***** DATA FOR THIS TASK *****
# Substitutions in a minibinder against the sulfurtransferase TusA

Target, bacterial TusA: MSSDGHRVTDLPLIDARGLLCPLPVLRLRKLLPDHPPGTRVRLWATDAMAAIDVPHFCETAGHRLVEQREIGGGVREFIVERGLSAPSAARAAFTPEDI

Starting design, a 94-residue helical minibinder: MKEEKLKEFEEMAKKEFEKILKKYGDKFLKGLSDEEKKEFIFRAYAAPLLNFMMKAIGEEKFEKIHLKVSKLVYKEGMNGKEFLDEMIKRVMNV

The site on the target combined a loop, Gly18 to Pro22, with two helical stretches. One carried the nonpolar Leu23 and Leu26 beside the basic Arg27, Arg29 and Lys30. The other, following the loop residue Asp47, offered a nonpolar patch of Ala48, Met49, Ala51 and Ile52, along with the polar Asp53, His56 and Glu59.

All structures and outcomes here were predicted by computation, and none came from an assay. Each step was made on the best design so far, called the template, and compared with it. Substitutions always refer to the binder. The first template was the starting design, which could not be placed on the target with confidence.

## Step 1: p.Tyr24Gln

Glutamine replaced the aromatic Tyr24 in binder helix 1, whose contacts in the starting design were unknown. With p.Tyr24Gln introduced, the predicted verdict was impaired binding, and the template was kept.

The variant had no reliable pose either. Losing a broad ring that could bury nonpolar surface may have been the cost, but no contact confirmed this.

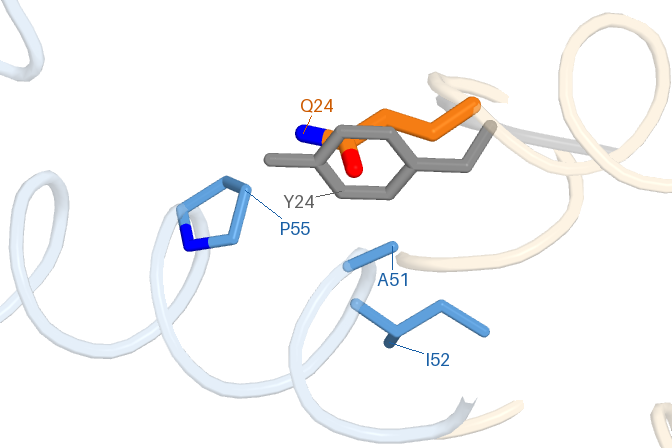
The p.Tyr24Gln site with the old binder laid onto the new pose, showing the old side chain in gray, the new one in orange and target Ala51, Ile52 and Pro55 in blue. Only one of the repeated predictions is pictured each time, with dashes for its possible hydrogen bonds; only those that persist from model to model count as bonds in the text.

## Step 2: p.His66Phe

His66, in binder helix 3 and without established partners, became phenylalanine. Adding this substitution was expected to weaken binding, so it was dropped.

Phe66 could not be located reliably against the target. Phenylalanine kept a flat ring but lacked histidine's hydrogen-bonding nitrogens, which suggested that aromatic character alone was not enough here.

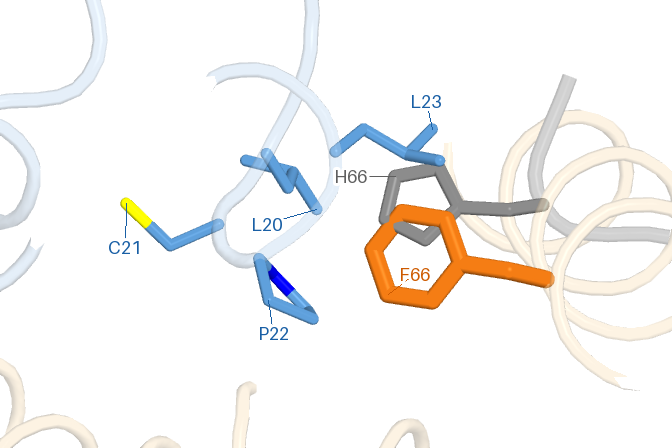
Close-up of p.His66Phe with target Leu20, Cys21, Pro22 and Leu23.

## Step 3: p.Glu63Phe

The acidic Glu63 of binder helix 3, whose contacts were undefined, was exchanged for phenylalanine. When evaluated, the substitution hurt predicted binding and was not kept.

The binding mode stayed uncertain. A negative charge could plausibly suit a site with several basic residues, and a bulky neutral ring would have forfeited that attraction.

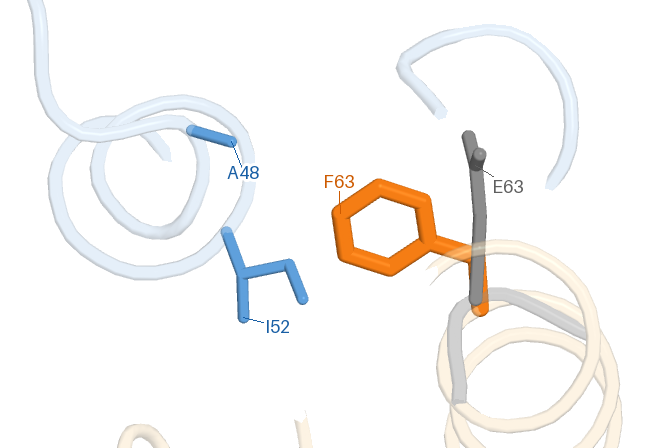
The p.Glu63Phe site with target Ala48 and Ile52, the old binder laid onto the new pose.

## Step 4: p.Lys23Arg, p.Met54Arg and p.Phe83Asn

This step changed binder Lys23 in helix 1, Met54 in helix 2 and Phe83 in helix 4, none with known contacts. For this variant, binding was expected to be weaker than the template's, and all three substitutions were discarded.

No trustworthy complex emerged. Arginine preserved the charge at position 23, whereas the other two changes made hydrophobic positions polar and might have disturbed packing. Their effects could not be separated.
*****
◆ TASK TO COMPLETE: The lines from the one containing "## Step 3: p.Glu63Phe" through the last line of the entries are to be copied exactly, both ends included, and the pictures are to be omitted.

◆ SOLUTION BELOW:
## Step 3: p.Glu63Phe

The acidic Glu63 of binder helix 3, whose contacts were undefined, was exchanged for phenylalanine. When evaluated, the substitution hurt predicted binding and was not kept.

The binding mode stayed uncertain. A negative charge could plausibly suit a site with several basic residues, and a bulky neutral ring would have forfeited that attraction.

The p.Glu63Phe site with target Ala48 and Ile52, the old binder laid onto the new pose.

## Step 4: p.Lys23Arg, p.Met54Arg and p.Phe83Asn

This step changed binder Lys23 in helix 1, Met54 in helix 2 and Phe83 in helix 4, none with known contacts. For this variant, binding was expected to be weaker than the template's, and all three substitutions were discarded.

No trustworthy complex emerged. Arginine preserved the charge at position 23, whereas the other two changes made hydrophobic positions polar and might have disturbed packing. Their effects could not be separated.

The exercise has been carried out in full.